Estimates of instantaneous mortality rates based upon catch-curve analyses depend upon several important assumptions (Ricker 1975). Specifically, it assumes that the population being tested is closed, with no immigration or emigration, and that all age classes are equally recruited to the fishing gear. Populations of G. maculatus are generally considered to be demographically open (Waters et al. 2000), due to their significant dispersal capabilities, however, other studies have used this technique on open populations (Sandström and Thoresson 1988, Irvine et al. 2007, Windsland 2014). The assumption of a closed population is assuming a study system with a standing stock of individuals, of which recruits are added to through time (Ricker 1975). G. maculatus typically die at one year of age, and so my sampling does not reflect mortality in a standing stock, rather, it is only considering these new recruits. In essence, this analysis is based around a daily stock recruitment model, rather than an annual one. Furthermore, Ricker’s initial methodology was based around using fish that were grouped into year classes rather than day classes, and most subsequent applications of the method have used year class fish (Hoffnagle and Timmons 1989, Restrepo et al. 2007, Kell et al. 2013). However, the technique has been applied to day class fish (Essig and Cole 1986) and to G. maculatus specifically (Barriga et al. 2012). Due to the prevalence of this technique, and that I am only treating each daily cohort as a closed population, I believe that my results are robust enough to be interpreted with caution. While I do not claim they represent a ‘true’ measure of mortality, they are still useful to draw inference from.
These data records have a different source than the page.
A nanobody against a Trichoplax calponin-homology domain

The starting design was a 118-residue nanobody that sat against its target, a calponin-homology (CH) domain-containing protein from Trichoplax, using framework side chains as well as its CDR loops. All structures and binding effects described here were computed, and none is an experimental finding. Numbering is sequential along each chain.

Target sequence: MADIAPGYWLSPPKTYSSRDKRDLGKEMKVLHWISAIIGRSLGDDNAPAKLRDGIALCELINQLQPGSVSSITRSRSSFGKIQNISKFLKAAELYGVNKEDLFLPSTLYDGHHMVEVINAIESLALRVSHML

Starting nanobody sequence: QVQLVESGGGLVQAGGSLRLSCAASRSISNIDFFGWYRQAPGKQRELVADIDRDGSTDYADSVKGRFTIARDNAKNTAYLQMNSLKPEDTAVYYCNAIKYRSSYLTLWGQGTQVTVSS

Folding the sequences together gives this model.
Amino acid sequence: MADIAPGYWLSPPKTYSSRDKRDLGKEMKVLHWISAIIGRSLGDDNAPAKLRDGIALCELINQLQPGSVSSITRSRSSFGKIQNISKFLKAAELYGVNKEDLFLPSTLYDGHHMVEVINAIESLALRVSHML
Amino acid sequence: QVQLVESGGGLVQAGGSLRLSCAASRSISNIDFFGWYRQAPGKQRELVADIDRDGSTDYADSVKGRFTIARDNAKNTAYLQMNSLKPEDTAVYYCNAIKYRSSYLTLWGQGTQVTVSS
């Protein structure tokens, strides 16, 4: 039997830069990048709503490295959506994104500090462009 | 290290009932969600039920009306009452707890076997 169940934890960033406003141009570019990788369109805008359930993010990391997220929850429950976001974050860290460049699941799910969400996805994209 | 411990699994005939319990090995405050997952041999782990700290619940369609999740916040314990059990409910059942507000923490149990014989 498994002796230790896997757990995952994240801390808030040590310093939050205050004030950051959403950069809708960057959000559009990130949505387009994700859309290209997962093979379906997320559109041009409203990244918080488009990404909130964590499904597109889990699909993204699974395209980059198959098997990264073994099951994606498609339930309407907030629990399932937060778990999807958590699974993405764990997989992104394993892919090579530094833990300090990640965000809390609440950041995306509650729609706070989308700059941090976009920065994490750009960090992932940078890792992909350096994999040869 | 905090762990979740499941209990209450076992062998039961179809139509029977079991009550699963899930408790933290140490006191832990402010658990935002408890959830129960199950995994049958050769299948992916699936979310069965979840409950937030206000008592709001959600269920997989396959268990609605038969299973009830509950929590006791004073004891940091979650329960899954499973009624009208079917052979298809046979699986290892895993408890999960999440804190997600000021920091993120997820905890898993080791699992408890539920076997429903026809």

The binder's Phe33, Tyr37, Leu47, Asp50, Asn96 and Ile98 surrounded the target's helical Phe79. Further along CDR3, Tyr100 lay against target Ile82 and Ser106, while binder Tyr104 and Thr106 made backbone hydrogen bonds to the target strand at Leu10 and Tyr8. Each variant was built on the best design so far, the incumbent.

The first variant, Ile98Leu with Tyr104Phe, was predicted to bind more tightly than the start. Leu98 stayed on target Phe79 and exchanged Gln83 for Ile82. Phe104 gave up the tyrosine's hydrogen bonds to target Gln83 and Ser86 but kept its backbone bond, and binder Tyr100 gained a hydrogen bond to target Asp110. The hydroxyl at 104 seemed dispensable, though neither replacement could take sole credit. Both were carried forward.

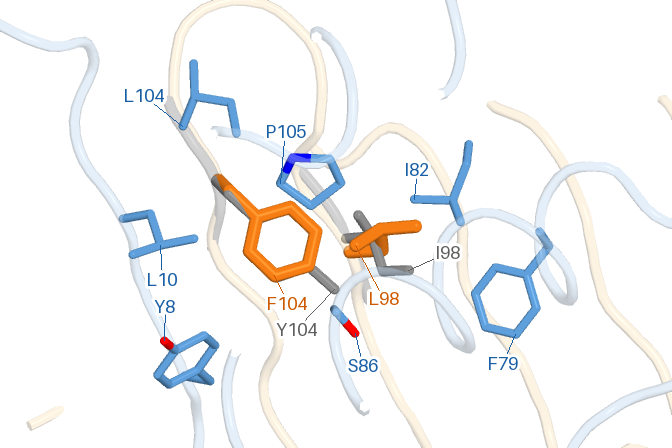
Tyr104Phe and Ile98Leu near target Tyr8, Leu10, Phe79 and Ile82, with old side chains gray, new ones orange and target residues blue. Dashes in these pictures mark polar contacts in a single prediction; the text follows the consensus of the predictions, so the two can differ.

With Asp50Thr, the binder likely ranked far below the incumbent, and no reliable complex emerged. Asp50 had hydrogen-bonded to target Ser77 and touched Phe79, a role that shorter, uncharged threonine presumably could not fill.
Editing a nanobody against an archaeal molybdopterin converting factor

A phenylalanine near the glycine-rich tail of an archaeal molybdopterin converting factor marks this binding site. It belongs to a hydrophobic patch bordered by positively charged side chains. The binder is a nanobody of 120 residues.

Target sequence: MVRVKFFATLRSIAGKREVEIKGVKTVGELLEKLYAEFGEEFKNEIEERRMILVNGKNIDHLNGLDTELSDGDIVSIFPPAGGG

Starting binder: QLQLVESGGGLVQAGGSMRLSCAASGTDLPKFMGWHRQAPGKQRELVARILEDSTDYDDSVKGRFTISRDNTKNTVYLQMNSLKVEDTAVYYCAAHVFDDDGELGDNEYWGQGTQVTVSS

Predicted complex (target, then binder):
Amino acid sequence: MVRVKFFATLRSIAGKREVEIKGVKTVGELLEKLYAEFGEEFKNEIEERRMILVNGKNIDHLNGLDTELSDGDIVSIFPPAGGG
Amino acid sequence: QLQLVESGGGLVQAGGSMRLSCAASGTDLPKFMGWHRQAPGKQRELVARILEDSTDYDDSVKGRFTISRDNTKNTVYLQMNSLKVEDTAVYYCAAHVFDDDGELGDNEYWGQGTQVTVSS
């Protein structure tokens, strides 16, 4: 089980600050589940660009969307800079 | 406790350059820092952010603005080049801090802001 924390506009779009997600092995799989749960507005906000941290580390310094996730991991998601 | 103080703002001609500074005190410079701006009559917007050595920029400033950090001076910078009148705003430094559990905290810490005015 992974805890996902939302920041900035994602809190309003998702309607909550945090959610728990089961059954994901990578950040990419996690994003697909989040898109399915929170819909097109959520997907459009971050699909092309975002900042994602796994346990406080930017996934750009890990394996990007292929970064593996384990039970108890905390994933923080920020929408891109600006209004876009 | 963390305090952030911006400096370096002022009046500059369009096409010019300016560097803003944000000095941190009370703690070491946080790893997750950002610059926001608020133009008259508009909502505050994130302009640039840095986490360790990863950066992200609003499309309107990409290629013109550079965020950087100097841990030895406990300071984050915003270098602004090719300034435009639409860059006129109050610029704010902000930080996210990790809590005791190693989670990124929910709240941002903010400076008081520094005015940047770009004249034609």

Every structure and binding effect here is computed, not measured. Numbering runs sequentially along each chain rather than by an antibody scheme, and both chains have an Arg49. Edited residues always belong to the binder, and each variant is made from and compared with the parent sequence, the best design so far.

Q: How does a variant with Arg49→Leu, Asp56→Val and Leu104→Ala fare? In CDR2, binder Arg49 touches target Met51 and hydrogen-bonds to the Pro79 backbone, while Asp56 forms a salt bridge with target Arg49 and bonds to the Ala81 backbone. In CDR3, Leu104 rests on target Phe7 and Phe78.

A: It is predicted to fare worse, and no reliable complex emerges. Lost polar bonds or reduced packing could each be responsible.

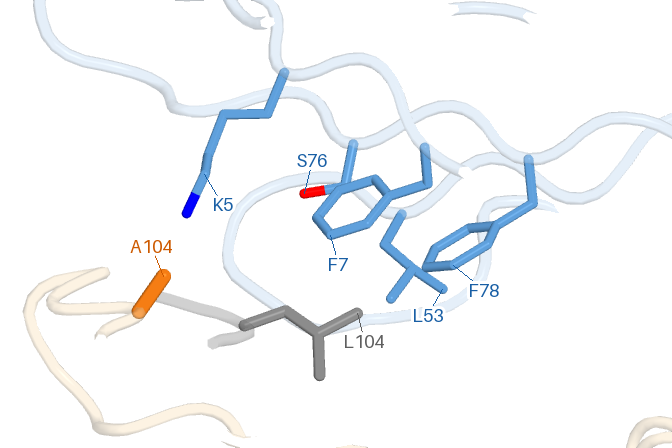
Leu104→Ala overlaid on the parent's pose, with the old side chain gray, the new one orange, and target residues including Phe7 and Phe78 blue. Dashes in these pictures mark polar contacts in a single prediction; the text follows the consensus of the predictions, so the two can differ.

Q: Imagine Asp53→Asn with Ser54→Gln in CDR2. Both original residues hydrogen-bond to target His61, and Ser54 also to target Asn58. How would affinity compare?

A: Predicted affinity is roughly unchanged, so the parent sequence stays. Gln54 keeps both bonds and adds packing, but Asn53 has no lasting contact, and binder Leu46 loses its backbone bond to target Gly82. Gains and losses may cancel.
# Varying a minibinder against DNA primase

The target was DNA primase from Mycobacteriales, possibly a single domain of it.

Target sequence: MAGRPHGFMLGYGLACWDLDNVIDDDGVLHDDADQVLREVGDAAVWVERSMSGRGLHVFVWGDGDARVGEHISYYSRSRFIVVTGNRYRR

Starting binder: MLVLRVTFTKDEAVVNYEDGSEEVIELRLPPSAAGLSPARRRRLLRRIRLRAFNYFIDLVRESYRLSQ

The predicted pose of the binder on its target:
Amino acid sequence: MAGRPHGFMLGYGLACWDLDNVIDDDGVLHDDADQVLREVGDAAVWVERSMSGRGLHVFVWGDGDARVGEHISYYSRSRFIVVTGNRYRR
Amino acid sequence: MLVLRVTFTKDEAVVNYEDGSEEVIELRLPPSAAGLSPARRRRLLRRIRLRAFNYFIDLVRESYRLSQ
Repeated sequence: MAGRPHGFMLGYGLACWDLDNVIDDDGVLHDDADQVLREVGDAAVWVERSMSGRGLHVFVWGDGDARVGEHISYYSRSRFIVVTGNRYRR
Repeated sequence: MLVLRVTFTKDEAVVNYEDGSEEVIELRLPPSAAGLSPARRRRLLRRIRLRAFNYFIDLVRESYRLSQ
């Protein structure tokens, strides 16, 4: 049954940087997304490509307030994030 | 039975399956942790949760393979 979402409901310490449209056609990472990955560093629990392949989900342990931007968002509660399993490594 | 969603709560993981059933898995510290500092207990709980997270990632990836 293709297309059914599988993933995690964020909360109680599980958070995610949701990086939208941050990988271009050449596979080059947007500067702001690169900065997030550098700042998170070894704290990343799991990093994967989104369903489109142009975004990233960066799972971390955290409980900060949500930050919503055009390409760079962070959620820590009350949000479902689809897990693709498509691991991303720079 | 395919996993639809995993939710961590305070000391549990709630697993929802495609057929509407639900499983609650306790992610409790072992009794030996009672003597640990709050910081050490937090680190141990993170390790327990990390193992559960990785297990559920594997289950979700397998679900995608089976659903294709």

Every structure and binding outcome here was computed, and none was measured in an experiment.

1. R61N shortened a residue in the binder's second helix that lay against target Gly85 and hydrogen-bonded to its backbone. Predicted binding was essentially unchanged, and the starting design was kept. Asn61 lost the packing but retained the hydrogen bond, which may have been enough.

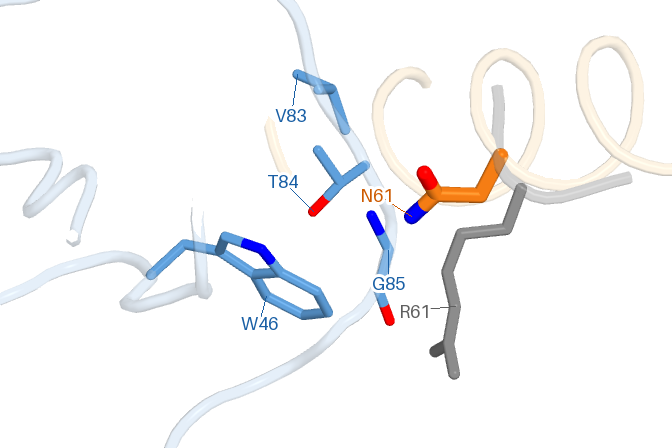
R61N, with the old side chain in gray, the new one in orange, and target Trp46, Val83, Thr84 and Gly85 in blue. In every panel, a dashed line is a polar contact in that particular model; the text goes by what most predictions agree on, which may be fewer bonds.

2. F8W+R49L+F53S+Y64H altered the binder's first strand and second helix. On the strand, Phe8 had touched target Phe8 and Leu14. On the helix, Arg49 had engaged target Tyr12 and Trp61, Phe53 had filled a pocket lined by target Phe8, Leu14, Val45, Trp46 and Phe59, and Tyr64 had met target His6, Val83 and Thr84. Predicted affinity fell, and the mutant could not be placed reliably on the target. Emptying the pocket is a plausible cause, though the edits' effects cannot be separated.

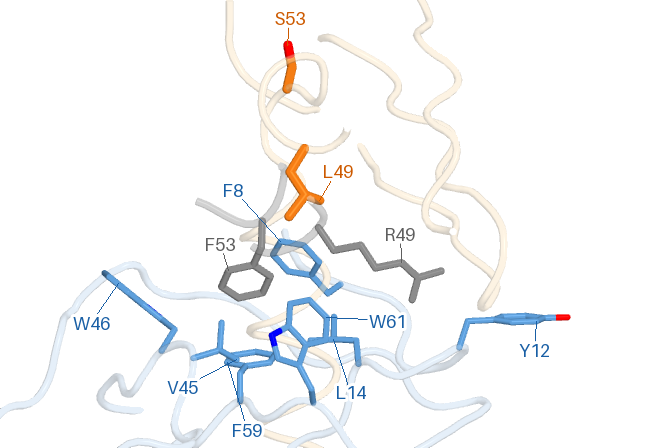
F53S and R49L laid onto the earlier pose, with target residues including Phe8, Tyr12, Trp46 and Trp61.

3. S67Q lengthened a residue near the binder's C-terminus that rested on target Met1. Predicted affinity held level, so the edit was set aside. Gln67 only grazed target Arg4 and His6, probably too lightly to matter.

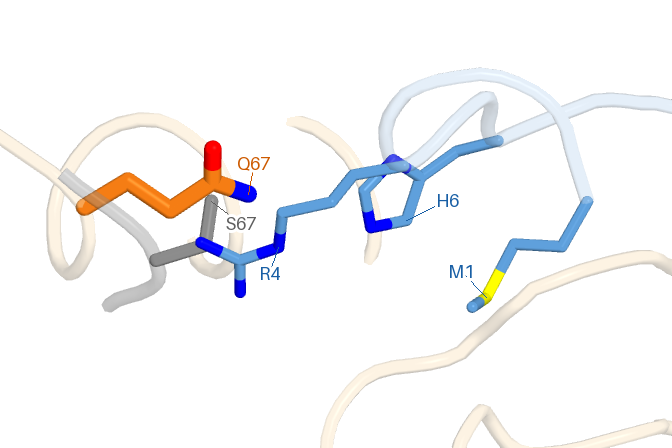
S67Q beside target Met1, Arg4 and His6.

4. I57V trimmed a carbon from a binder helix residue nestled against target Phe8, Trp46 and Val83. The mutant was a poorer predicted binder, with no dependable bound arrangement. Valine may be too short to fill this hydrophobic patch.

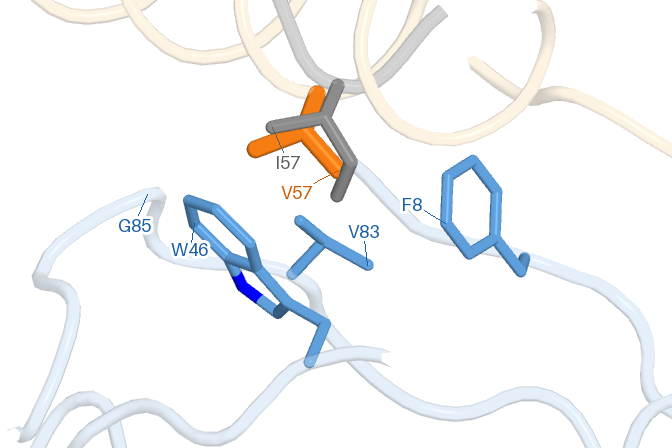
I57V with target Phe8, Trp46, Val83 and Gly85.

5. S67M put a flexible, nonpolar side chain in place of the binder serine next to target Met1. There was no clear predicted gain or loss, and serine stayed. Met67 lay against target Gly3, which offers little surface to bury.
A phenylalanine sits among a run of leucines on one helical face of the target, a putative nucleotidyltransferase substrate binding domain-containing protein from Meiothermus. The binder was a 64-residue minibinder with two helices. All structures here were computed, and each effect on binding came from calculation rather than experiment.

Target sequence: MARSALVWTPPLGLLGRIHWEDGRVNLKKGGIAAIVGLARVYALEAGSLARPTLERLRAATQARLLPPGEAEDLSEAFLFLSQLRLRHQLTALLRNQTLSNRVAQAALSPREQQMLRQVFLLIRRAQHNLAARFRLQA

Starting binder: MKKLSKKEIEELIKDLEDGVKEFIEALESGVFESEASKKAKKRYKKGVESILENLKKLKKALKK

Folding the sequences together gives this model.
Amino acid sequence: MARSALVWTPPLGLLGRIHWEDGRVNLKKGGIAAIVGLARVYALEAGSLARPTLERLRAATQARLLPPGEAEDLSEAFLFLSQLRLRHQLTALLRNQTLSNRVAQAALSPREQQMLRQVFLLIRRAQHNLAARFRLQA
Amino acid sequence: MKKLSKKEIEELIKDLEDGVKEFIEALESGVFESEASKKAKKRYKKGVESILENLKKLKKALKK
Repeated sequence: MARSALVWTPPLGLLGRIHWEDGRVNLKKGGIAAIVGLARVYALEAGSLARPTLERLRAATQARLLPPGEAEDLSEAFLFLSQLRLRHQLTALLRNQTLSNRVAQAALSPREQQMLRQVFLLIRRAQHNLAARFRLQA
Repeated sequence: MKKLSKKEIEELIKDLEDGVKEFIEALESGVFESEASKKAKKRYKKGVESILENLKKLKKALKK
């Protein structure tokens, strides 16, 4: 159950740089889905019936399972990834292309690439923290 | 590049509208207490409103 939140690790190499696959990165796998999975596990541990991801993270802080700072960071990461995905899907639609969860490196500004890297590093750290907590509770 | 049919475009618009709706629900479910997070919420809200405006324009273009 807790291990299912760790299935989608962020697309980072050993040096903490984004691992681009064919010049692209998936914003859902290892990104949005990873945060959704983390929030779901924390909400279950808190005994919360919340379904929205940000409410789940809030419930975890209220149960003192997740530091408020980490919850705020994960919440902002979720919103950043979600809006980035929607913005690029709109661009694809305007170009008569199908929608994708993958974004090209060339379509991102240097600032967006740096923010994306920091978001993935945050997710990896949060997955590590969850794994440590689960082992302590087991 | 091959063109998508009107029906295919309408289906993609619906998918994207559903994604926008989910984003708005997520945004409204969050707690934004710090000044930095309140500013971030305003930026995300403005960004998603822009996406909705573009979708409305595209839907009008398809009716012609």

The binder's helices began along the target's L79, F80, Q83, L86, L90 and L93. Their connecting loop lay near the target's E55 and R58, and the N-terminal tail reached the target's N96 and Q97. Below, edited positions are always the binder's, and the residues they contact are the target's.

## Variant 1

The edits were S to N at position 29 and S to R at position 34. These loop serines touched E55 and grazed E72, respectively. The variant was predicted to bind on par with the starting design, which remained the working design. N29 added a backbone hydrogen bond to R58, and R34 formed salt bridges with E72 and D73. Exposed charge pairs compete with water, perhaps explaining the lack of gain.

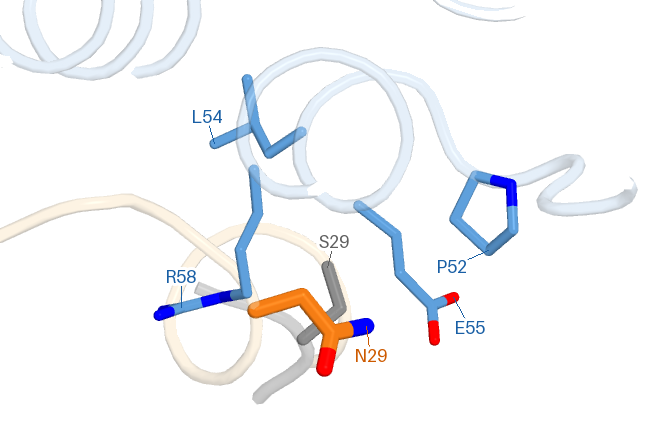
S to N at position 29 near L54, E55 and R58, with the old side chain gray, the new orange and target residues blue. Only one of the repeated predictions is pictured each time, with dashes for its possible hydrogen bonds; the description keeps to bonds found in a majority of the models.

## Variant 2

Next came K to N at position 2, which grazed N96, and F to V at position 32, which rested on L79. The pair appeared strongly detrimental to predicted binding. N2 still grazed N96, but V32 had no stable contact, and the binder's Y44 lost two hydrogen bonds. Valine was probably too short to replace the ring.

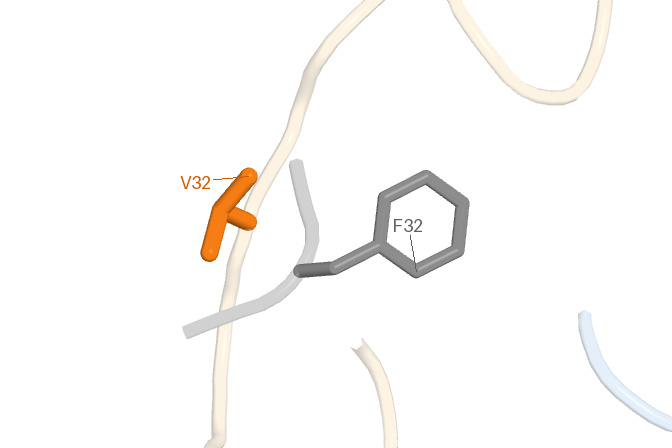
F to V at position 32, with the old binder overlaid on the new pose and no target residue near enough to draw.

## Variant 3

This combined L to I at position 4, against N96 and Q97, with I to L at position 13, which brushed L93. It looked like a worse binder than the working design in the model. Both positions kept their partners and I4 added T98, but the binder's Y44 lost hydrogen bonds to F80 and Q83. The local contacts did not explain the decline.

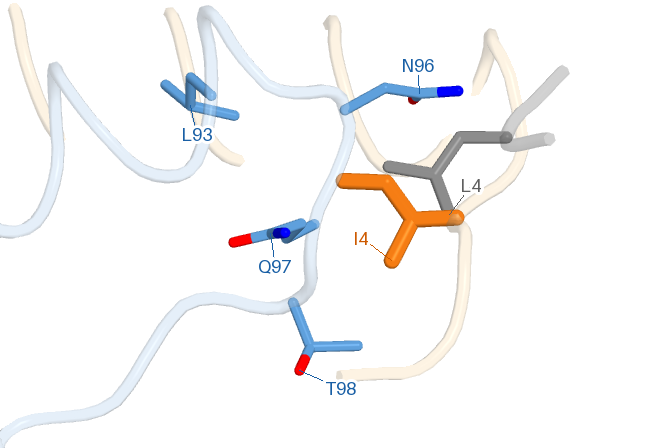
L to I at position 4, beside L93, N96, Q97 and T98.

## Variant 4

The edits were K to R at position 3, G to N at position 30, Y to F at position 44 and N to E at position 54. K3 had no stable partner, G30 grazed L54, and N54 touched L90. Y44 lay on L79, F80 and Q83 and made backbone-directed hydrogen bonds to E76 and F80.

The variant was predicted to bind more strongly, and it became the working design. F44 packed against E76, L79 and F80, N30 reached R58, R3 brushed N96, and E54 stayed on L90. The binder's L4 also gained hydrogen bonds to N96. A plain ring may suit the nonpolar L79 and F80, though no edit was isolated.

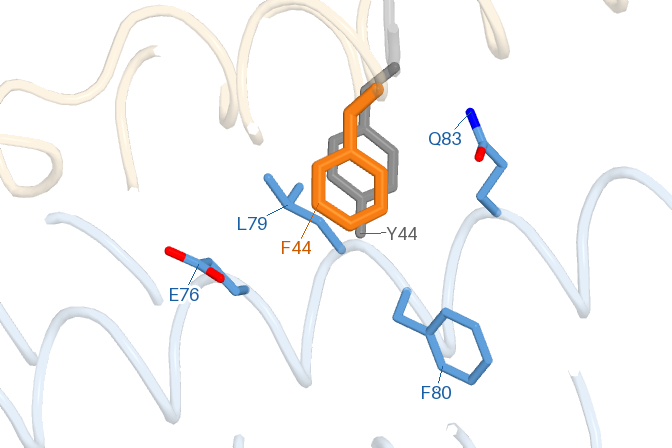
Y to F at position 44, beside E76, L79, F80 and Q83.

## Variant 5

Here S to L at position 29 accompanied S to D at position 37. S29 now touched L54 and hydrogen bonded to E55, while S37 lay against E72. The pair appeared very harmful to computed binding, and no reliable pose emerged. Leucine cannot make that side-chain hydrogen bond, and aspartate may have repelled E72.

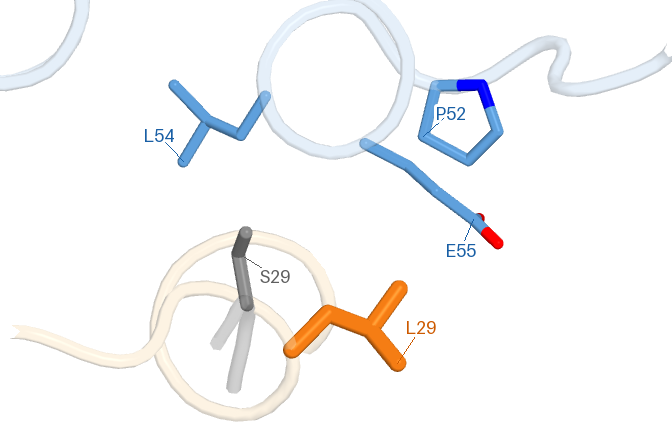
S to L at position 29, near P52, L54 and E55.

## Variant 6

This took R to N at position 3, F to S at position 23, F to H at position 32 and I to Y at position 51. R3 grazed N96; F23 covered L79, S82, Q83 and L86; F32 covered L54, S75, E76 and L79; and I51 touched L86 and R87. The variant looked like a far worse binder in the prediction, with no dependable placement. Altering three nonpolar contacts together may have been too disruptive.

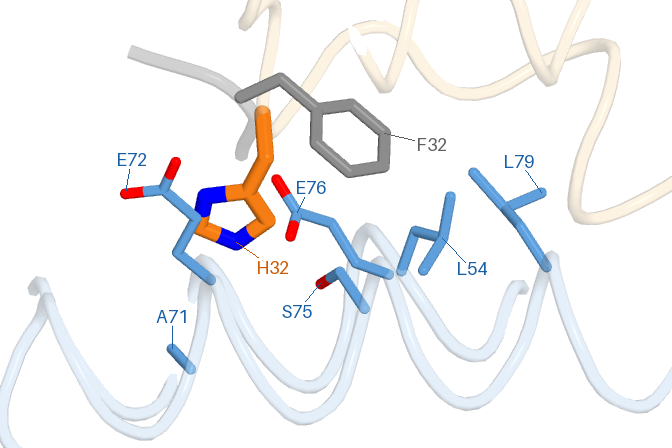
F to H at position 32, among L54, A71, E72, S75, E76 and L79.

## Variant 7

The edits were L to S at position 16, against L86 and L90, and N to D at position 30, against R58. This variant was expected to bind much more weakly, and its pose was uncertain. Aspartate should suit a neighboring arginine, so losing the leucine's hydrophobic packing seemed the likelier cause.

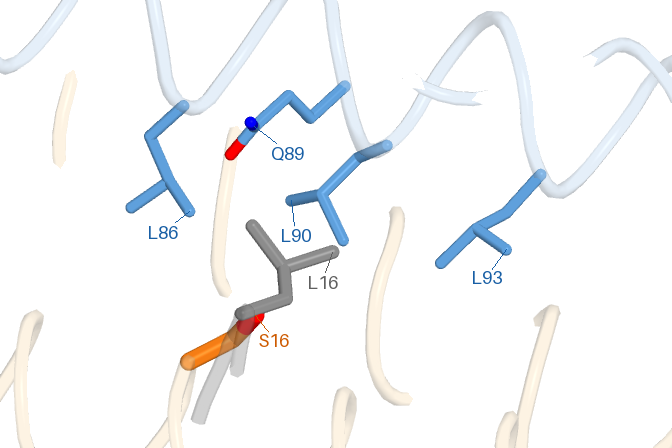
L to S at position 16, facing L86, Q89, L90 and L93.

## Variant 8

This study has demonstrated that there appears to be little relationship with the quality of recruiting G. maculatus and their relative mortality rates. There did appear to be a trend towards lower rates of mortality when fish were higher quality, but this may require higher sample sizes and longitudinal sampling of a cohort to validate. These results suggest that understanding dispersal may be a critical factor in studies of mortality, and that sources of mortality may operate indiscriminately on phenotypically different populations. They also suggest that a ‘phenotypically’ superior G. maculatus individual may not experience lower mortality, and have therefore have implications for the carry-over effects that individuals may experience post-settlement.